___ Input data

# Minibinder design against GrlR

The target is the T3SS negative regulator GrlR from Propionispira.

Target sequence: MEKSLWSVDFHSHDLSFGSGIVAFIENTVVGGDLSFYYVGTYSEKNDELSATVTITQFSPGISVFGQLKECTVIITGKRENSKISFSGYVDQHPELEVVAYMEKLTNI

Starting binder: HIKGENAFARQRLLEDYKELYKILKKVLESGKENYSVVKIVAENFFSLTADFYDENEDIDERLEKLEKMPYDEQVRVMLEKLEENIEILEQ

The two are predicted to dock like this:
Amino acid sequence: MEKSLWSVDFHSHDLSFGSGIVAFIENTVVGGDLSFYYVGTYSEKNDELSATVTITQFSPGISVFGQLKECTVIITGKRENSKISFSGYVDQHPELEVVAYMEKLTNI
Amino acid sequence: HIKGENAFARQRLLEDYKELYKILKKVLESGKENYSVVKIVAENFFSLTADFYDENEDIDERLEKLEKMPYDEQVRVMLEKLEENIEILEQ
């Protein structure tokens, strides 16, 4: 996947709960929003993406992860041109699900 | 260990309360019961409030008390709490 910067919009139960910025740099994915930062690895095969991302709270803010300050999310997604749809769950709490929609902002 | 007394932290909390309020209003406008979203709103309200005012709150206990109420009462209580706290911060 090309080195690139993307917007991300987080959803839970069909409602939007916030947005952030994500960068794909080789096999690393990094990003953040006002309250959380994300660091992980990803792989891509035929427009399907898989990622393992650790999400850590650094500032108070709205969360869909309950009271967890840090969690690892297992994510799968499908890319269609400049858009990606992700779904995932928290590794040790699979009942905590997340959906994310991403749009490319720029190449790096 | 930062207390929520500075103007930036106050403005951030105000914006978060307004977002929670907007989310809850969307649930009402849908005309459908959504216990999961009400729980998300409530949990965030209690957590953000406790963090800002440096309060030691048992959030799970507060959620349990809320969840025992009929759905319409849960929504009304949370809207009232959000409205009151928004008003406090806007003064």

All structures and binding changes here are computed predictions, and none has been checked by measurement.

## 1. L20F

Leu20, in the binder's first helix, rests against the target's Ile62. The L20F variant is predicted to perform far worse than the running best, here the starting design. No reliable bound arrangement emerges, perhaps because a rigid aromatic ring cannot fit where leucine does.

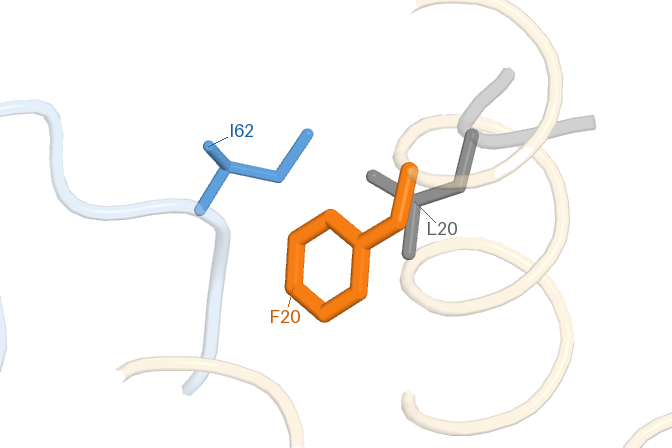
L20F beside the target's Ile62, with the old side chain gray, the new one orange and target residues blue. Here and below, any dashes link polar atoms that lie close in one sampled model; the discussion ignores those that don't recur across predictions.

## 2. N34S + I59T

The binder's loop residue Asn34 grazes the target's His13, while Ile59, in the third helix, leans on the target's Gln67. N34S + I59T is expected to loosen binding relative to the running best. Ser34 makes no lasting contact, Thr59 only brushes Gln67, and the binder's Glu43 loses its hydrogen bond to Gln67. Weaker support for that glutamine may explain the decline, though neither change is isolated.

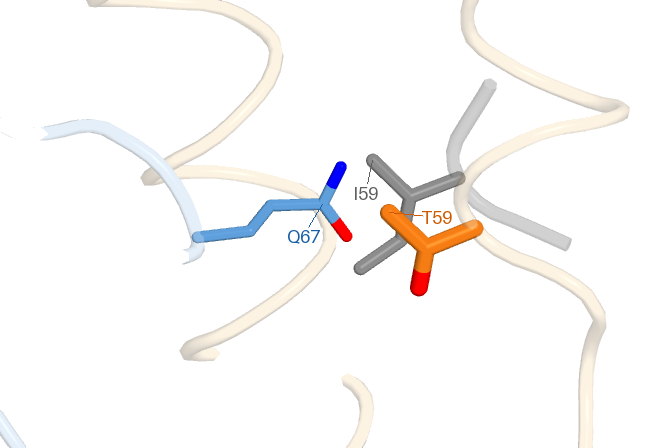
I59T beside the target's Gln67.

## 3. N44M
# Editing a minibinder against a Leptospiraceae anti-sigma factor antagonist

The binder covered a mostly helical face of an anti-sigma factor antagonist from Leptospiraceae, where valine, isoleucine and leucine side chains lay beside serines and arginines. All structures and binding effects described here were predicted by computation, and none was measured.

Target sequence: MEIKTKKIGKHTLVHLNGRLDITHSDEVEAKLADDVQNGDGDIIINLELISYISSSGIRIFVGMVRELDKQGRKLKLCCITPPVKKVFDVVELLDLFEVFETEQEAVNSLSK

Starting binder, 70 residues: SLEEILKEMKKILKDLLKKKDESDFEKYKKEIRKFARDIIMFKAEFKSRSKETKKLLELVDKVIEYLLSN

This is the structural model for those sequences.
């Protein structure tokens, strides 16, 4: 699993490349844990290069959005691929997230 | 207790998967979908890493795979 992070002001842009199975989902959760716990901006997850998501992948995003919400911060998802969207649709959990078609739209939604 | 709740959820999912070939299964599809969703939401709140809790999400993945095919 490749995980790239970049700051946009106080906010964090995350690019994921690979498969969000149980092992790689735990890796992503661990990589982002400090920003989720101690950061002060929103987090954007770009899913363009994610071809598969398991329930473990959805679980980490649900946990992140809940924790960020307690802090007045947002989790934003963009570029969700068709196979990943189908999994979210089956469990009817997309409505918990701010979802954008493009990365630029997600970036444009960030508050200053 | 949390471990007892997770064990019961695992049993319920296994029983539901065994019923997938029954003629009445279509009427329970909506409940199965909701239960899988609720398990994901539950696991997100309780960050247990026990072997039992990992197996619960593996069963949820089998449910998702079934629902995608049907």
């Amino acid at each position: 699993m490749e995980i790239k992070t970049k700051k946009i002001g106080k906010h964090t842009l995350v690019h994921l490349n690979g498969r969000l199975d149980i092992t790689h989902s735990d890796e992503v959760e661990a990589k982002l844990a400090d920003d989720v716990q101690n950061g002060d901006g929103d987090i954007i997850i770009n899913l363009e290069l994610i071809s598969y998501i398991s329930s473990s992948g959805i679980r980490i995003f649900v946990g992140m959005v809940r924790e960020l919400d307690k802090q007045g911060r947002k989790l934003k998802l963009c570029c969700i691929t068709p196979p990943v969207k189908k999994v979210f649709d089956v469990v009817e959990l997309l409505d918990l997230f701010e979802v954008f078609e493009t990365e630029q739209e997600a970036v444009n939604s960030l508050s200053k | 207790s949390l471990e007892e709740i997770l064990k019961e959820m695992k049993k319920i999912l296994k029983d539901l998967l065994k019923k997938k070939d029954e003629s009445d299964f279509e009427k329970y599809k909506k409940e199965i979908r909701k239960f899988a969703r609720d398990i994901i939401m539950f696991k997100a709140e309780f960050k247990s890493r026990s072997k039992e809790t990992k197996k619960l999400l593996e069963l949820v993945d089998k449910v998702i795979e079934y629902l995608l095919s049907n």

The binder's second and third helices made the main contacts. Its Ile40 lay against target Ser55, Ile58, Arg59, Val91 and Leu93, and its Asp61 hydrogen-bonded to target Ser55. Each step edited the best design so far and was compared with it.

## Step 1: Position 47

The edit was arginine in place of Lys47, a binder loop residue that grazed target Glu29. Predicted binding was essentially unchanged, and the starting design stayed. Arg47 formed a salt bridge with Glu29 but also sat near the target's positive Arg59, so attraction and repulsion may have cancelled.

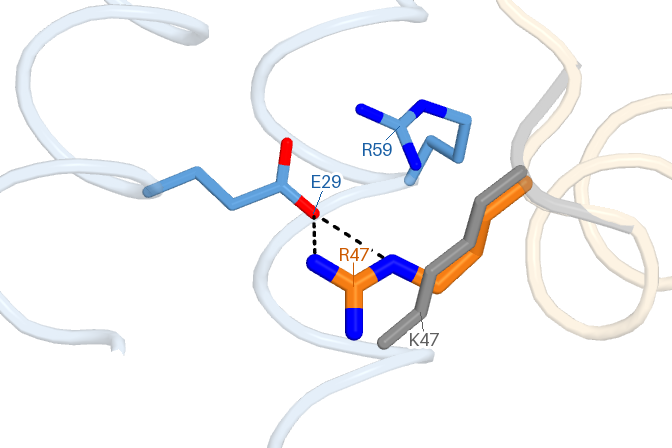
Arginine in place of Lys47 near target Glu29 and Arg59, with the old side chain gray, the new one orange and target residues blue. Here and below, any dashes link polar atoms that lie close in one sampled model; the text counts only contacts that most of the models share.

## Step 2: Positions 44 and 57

______

• [About this task]: Search the entries above for the string "factor". Copy each line in which it appears.

• [Solution]:
# Editing a minibinder against a Leptospiraceae anti-sigma factor antagonist
The binder covered a mostly helical face of an anti-sigma factor antagonist from Leptospiraceae, where valine, isoleucine and leucine side chains lay beside serines and arginines. All structures and binding effects described here were predicted by computation, and none was measured.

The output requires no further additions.